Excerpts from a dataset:
------------------------------------------------

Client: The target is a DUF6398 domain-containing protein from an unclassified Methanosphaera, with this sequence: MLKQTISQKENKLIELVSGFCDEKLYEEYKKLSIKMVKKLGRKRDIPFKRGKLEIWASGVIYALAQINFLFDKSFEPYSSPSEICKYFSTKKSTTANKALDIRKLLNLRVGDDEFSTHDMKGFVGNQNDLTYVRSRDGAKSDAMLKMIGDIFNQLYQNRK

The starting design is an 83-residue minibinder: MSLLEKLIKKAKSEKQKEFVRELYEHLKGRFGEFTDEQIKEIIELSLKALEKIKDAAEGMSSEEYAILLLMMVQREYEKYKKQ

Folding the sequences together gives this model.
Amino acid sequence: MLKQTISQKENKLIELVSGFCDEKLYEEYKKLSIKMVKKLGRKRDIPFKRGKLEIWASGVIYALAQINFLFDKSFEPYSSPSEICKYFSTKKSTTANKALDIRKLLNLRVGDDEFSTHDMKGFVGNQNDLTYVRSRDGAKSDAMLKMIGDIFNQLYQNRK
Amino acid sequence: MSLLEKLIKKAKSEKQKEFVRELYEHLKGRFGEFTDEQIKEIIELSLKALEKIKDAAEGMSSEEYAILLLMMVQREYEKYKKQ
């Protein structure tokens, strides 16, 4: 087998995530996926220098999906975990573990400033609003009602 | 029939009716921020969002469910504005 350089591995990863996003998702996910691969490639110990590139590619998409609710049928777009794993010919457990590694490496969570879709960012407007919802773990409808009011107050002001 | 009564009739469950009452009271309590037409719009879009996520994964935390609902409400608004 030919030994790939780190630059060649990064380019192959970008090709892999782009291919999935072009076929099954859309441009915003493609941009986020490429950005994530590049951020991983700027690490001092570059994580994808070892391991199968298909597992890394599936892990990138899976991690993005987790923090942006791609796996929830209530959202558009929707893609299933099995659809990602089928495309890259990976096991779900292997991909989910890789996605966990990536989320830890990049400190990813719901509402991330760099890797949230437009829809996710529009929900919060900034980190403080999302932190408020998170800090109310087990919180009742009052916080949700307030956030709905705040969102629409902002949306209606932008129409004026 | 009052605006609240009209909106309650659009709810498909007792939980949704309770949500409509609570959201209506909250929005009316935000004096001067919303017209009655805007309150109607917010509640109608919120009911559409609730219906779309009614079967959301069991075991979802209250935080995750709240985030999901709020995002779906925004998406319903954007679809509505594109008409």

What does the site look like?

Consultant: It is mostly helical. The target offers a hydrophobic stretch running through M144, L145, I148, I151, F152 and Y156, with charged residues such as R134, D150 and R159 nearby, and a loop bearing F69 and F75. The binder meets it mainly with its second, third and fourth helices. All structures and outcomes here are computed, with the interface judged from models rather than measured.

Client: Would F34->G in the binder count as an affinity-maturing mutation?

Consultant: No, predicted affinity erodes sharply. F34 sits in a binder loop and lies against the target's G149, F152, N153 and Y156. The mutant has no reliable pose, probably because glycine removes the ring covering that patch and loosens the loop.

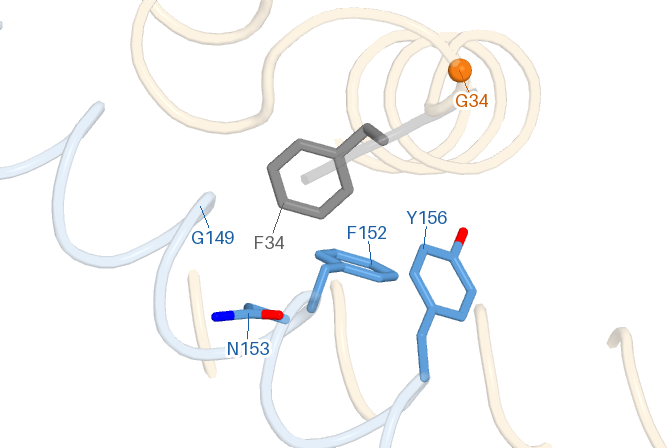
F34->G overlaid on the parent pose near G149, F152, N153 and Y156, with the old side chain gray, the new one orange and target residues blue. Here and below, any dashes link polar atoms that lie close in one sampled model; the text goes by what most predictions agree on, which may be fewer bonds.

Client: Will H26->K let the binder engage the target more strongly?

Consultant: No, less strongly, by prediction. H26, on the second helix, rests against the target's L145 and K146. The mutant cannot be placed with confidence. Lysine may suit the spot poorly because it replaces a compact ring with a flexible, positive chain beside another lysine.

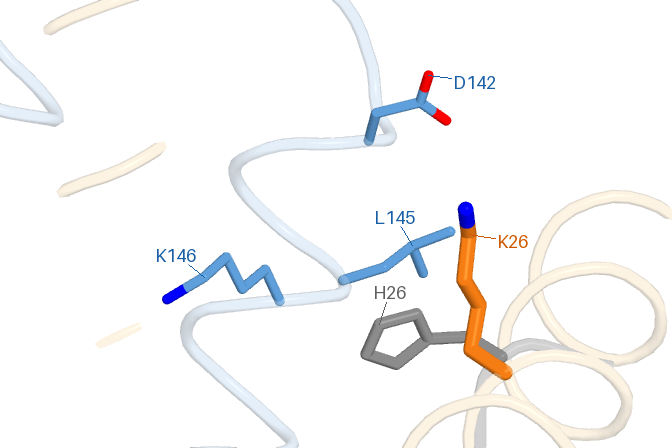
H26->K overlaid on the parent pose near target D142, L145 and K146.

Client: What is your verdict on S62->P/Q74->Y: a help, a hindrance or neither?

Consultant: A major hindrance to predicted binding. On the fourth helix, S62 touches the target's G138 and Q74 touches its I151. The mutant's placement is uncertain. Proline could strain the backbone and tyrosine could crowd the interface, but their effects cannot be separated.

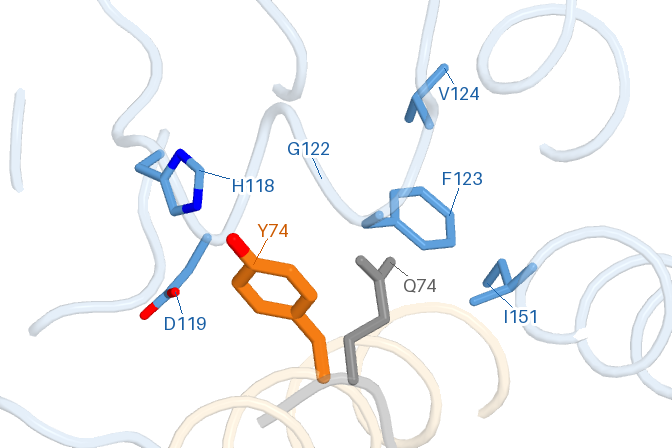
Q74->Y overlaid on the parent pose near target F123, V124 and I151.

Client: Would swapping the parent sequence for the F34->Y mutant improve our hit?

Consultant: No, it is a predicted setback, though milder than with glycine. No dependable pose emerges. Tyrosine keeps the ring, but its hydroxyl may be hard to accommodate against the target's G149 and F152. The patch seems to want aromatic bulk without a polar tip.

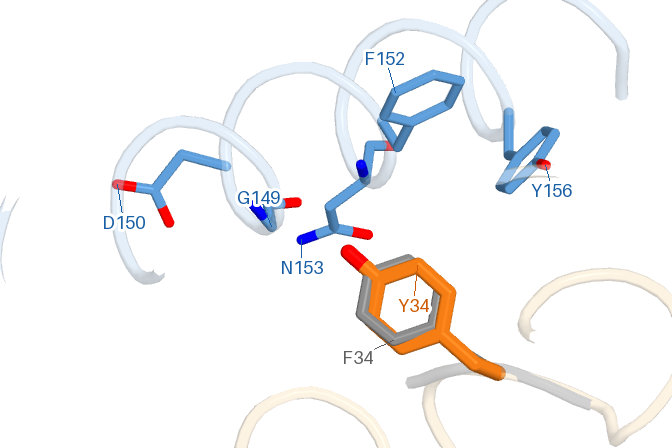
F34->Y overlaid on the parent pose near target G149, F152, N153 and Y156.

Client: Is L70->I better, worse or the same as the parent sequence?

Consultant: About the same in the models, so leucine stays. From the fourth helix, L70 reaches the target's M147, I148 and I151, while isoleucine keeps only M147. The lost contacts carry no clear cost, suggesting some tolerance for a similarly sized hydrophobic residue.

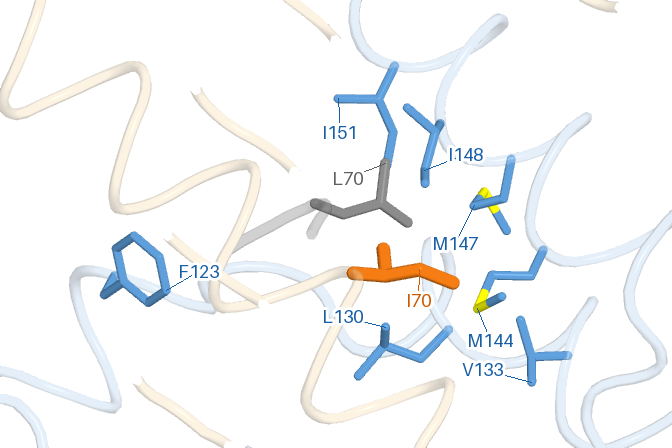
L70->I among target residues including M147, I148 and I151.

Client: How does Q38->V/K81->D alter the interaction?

------------------------------------------------

AIM OF THE TASK: Among the records, find the lines that contain "same" and copy each of them.

SOLUTION BELOW:
Client: Is L70->I better, worse or the same as the parent sequence?
Consultant: About the same in the models, so leucine stays. From the fourth helix, L70 reaches the target's M147, I148 and I151, while isoleucine keeps only M147. The lost contacts carry no clear cost, suggesting some tolerance for a similarly sized hydrophobic residue.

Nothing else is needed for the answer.